Task instructions: Every line of the material that mentions the word "close" should be copied out.

::: Data records

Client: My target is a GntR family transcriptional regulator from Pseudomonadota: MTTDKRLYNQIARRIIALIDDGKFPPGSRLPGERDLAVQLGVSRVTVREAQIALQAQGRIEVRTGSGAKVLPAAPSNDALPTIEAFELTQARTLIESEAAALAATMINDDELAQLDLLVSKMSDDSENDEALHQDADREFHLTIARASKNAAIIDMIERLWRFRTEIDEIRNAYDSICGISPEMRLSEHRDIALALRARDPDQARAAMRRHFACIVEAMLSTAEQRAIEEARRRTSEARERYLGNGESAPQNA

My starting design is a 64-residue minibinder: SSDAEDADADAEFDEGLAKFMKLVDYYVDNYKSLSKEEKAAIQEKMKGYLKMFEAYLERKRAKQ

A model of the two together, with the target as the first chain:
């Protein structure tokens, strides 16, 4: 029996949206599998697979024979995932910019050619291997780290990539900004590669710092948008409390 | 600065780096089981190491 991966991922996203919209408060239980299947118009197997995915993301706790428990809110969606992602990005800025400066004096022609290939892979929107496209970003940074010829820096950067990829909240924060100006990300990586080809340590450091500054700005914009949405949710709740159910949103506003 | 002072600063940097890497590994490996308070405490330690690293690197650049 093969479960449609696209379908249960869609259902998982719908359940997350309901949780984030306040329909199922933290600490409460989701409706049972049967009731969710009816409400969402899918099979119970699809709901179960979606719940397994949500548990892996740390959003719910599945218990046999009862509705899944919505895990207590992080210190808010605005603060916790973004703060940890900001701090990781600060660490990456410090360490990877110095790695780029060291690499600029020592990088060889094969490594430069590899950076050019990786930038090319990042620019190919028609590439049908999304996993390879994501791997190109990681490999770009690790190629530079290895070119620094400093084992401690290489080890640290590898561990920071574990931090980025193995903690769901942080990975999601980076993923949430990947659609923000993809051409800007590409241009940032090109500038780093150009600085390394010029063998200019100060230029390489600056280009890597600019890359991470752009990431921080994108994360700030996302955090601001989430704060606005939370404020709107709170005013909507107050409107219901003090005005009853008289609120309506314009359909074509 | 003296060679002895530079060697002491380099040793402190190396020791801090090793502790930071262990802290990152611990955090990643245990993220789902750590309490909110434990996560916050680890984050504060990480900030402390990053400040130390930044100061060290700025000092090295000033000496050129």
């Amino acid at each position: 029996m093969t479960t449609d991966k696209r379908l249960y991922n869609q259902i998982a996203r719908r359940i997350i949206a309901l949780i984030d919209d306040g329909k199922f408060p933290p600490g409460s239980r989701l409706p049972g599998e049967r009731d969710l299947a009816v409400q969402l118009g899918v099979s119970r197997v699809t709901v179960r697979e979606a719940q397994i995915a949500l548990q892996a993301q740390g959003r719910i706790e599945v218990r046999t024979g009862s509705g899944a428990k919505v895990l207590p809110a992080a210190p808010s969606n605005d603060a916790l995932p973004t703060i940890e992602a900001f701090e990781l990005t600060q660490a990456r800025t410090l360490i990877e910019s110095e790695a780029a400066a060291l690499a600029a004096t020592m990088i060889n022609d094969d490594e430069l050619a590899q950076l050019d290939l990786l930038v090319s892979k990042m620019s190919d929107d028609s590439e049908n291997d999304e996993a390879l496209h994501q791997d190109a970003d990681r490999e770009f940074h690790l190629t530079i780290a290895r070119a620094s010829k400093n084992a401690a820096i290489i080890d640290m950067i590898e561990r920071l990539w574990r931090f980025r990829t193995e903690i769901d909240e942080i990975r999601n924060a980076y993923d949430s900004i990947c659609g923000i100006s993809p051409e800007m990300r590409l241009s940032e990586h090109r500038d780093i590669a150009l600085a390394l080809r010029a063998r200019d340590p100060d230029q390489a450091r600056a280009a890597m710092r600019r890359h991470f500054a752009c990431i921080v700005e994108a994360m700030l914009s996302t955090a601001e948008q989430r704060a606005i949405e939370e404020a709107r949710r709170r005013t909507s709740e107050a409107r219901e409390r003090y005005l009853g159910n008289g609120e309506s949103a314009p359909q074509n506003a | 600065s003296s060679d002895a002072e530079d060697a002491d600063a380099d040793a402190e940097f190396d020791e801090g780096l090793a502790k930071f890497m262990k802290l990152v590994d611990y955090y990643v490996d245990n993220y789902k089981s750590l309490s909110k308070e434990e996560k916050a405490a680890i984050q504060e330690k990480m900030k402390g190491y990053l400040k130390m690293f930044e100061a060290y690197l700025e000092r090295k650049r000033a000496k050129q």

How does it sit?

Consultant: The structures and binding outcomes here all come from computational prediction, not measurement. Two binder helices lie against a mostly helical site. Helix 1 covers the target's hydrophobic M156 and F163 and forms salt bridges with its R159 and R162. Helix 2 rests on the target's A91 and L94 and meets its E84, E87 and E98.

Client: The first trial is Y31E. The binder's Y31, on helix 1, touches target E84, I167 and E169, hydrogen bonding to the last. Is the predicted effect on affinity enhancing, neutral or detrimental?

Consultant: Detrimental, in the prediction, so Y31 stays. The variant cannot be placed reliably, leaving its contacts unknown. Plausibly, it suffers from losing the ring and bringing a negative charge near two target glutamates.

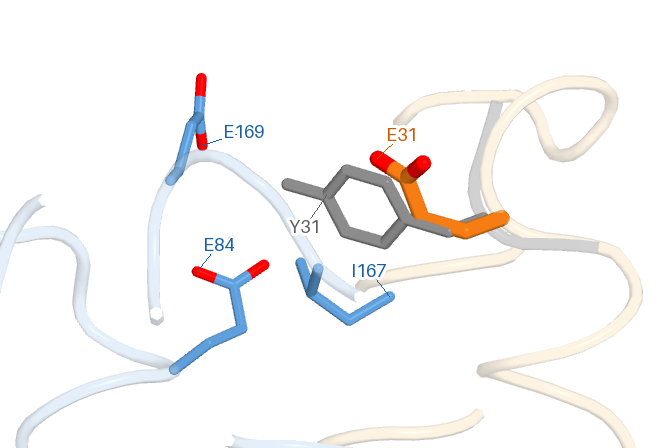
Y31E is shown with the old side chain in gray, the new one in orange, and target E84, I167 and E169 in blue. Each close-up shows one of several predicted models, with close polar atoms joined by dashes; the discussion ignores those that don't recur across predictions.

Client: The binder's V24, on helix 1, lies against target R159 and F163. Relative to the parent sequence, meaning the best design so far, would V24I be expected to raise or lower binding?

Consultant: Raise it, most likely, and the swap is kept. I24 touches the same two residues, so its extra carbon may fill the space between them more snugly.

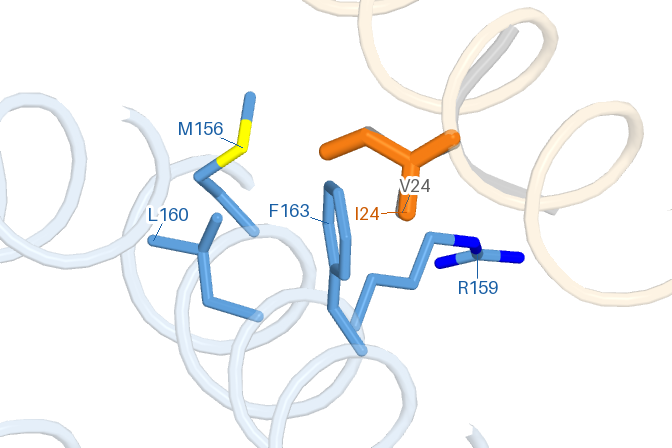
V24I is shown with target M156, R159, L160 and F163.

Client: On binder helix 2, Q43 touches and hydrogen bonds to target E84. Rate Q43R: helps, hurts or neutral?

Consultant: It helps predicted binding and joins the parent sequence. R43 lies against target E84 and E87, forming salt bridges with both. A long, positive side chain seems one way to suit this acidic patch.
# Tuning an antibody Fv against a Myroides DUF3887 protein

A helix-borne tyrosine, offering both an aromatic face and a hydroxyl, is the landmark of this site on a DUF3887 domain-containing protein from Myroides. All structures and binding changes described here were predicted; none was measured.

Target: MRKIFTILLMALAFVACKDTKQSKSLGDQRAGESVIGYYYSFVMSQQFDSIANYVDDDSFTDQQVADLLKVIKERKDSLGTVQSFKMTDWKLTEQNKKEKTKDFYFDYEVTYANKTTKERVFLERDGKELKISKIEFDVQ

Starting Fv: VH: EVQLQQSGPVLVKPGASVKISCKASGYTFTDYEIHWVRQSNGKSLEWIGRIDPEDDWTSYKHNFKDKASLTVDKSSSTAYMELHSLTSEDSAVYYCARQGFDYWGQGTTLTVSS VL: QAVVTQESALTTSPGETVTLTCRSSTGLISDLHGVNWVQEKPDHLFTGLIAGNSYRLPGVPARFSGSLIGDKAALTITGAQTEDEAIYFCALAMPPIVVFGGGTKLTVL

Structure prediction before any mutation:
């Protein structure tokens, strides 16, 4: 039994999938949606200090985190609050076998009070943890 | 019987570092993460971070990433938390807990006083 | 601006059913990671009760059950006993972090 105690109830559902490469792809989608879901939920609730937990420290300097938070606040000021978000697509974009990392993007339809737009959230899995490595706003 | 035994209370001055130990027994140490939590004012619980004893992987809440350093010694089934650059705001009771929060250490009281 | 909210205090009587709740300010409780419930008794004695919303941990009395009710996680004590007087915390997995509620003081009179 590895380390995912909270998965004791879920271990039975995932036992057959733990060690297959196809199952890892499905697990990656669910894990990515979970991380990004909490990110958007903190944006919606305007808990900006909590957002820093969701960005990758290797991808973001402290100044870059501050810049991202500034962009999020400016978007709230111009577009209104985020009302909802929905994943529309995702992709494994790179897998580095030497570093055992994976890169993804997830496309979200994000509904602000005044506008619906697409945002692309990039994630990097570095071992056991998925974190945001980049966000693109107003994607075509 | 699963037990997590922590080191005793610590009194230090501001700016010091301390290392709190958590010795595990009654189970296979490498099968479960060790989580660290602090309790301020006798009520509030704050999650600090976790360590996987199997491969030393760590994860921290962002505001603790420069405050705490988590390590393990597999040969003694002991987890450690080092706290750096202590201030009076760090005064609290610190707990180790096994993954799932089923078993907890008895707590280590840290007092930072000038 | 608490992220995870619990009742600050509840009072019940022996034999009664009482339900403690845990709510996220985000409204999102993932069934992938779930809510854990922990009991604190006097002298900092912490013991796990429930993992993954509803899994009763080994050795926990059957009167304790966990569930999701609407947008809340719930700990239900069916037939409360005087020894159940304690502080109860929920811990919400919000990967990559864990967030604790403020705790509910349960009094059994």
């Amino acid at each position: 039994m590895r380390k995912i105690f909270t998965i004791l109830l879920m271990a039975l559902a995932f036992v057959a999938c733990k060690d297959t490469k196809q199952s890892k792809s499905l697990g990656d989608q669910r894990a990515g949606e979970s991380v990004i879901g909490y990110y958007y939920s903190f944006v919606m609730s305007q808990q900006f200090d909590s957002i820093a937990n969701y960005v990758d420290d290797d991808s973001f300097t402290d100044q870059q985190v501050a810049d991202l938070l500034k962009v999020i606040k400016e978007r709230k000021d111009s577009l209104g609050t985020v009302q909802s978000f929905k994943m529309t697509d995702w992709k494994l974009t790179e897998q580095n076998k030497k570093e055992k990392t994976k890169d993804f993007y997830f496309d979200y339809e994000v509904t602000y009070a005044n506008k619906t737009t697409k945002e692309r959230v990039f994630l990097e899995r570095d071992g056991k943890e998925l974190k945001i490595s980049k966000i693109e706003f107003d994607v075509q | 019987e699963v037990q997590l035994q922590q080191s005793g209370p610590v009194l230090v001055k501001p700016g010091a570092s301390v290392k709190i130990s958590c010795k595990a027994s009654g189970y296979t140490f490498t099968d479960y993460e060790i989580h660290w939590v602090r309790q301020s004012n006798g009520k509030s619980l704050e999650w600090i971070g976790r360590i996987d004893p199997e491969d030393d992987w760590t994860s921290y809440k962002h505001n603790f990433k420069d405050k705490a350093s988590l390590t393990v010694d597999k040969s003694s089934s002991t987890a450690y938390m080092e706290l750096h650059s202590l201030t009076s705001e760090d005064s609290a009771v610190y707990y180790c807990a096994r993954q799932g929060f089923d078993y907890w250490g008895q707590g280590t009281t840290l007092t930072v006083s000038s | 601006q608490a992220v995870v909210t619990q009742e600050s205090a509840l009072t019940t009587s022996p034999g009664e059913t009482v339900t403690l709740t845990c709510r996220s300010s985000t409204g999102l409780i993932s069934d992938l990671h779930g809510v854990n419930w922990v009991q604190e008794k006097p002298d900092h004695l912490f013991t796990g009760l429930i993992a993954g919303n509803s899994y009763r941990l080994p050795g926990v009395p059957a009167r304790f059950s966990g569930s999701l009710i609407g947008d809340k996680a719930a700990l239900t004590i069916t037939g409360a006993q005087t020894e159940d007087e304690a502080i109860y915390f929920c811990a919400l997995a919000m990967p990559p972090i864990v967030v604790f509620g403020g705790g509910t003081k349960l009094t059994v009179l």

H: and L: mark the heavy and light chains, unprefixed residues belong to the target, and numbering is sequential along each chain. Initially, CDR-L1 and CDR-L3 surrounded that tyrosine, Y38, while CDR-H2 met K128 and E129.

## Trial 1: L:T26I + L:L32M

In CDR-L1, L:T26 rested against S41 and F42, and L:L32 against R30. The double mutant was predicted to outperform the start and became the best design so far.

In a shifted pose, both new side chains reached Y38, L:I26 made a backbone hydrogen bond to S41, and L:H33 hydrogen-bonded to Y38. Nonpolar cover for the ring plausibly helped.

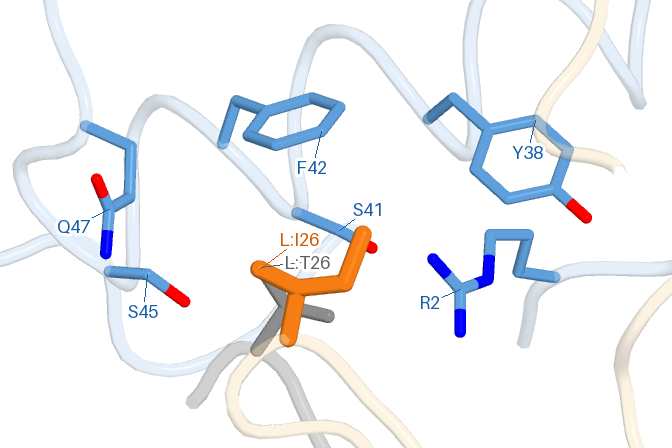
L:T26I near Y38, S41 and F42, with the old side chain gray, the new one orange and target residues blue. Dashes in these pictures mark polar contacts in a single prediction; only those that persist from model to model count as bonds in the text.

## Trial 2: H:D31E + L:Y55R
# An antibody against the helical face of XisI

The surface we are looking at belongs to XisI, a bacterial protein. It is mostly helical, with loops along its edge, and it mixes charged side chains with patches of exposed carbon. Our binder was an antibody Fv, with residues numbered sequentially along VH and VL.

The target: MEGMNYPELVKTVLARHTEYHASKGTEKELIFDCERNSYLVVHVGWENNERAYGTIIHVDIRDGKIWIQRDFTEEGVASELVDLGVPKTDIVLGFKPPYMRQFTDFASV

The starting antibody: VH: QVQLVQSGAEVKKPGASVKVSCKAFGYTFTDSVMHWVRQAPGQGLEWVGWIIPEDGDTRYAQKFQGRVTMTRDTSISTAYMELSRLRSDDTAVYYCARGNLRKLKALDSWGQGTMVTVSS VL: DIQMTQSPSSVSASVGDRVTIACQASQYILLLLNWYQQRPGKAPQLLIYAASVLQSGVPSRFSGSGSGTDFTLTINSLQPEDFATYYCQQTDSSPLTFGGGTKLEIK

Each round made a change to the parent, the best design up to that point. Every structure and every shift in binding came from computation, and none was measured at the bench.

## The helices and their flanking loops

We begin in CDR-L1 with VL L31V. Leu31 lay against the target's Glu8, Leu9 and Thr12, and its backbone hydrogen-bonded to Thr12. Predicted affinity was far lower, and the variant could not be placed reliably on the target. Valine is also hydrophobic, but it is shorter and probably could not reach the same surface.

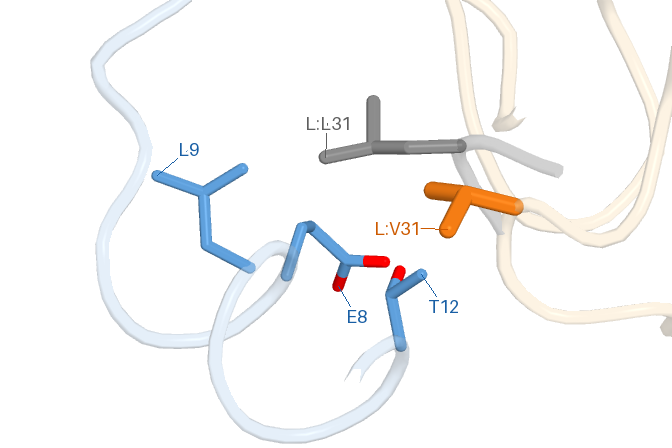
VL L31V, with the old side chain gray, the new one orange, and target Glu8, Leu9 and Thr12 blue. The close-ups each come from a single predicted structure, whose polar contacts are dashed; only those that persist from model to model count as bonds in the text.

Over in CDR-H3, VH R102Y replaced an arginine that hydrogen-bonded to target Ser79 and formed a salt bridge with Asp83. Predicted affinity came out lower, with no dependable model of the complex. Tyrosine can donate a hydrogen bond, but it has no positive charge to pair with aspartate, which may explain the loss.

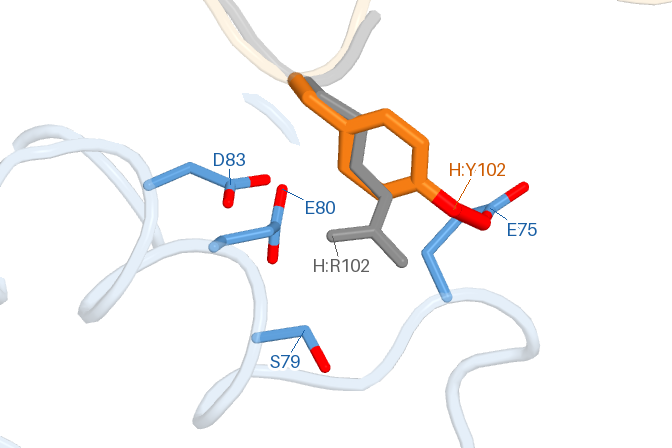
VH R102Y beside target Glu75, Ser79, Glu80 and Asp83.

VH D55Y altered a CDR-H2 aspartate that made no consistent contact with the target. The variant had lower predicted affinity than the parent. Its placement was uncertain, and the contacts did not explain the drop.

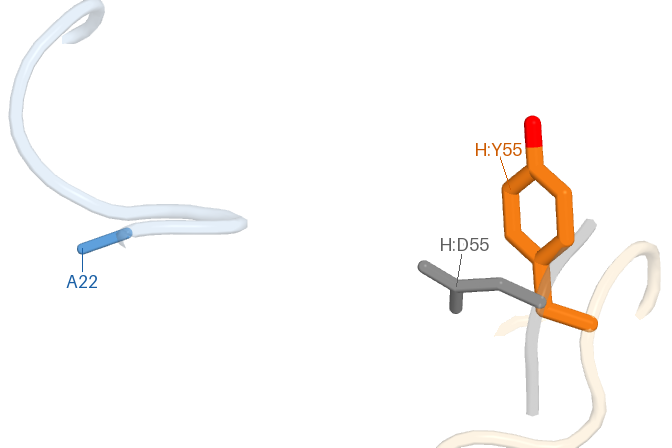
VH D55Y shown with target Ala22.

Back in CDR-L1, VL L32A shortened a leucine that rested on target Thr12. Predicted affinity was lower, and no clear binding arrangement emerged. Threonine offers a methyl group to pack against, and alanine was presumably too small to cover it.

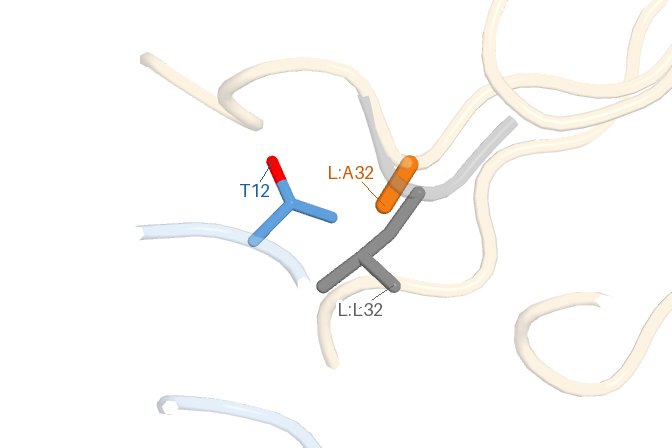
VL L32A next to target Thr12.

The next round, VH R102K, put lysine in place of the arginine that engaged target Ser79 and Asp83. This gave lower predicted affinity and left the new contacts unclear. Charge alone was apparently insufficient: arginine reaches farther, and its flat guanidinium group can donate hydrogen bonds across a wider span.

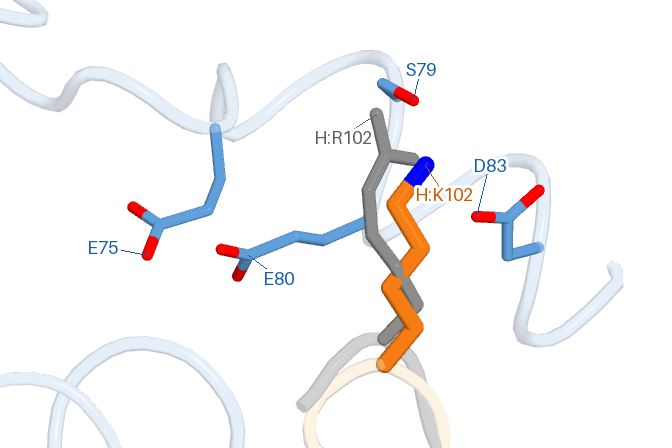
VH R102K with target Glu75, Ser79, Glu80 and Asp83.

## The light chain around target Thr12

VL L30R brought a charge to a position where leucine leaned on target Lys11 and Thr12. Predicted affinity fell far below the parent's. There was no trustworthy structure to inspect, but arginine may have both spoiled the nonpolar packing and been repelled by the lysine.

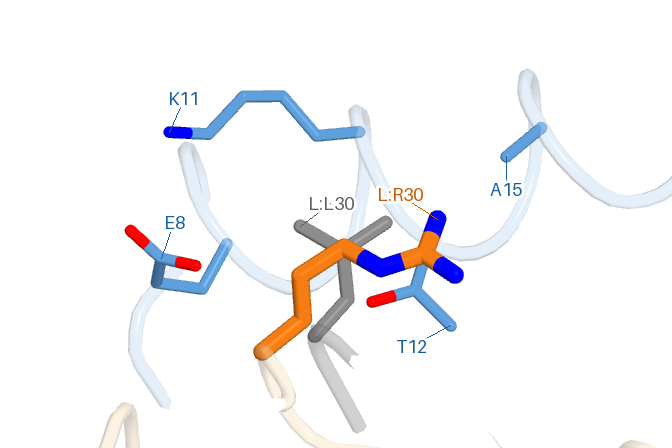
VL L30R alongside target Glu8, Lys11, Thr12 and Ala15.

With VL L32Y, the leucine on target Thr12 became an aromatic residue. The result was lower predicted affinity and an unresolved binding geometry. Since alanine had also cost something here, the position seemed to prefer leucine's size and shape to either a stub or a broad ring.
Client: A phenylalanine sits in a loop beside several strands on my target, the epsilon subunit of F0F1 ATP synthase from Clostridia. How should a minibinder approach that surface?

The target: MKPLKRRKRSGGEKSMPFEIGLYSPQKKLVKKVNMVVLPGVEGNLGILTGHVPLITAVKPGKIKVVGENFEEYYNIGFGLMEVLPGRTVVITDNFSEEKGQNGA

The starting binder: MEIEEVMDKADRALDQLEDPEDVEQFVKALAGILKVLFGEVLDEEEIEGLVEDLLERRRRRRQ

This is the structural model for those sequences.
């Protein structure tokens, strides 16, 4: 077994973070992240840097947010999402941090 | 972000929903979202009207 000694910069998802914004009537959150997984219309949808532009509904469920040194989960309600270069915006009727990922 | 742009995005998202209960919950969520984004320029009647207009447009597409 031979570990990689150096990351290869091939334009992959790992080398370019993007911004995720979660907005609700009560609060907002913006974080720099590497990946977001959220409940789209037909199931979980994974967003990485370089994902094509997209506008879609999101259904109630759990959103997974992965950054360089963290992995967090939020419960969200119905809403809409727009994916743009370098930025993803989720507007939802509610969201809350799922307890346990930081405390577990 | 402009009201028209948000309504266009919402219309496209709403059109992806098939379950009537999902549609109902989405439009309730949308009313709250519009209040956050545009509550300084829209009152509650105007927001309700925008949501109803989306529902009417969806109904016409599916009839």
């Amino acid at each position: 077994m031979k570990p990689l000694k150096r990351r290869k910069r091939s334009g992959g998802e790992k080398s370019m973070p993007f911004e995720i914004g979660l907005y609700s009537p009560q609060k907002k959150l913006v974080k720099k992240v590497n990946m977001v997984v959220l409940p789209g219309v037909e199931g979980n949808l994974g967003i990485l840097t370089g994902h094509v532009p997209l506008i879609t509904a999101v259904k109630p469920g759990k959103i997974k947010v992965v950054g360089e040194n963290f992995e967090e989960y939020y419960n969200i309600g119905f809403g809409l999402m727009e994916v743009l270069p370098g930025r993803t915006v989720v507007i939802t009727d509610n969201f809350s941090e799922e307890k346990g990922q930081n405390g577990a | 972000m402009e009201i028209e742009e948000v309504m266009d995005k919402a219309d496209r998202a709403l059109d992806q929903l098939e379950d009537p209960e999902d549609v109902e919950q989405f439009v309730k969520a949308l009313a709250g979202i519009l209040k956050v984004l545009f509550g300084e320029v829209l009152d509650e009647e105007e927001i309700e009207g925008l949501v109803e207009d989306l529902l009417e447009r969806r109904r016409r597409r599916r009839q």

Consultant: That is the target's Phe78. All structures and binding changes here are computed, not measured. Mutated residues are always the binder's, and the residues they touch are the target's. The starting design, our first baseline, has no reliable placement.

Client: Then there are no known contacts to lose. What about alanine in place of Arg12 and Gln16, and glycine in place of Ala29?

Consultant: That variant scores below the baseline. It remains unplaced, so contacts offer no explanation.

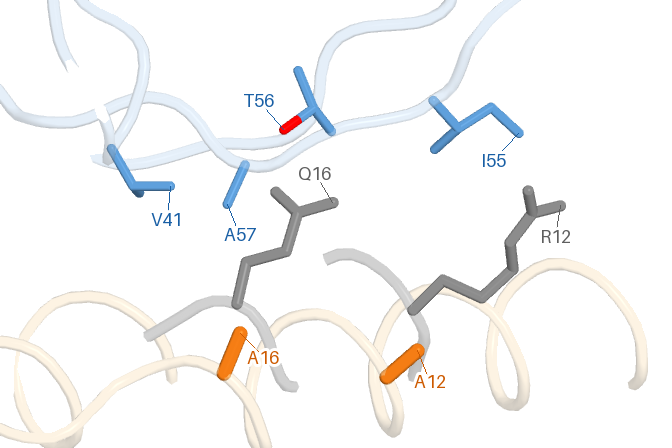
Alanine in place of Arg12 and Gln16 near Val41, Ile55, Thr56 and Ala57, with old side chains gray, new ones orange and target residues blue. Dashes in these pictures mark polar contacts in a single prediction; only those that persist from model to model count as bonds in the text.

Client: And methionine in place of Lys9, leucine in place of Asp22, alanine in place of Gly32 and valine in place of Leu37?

::::::

Answer to this problem:
Y31E is shown with the old side chain in gray, the new one in orange, and target E84, I167 and E169 in blue. Each close-up shows one of several predicted models, with close polar atoms joined by dashes; the discussion ignores those that don't recur across predictions.
VL L31V, with the old side chain gray, the new one orange, and target Glu8, Leu9 and Thr12 blue. The close-ups each come from a single predicted structure, whose polar contacts are dashed; only those that persist from model to model count as bonds in the text.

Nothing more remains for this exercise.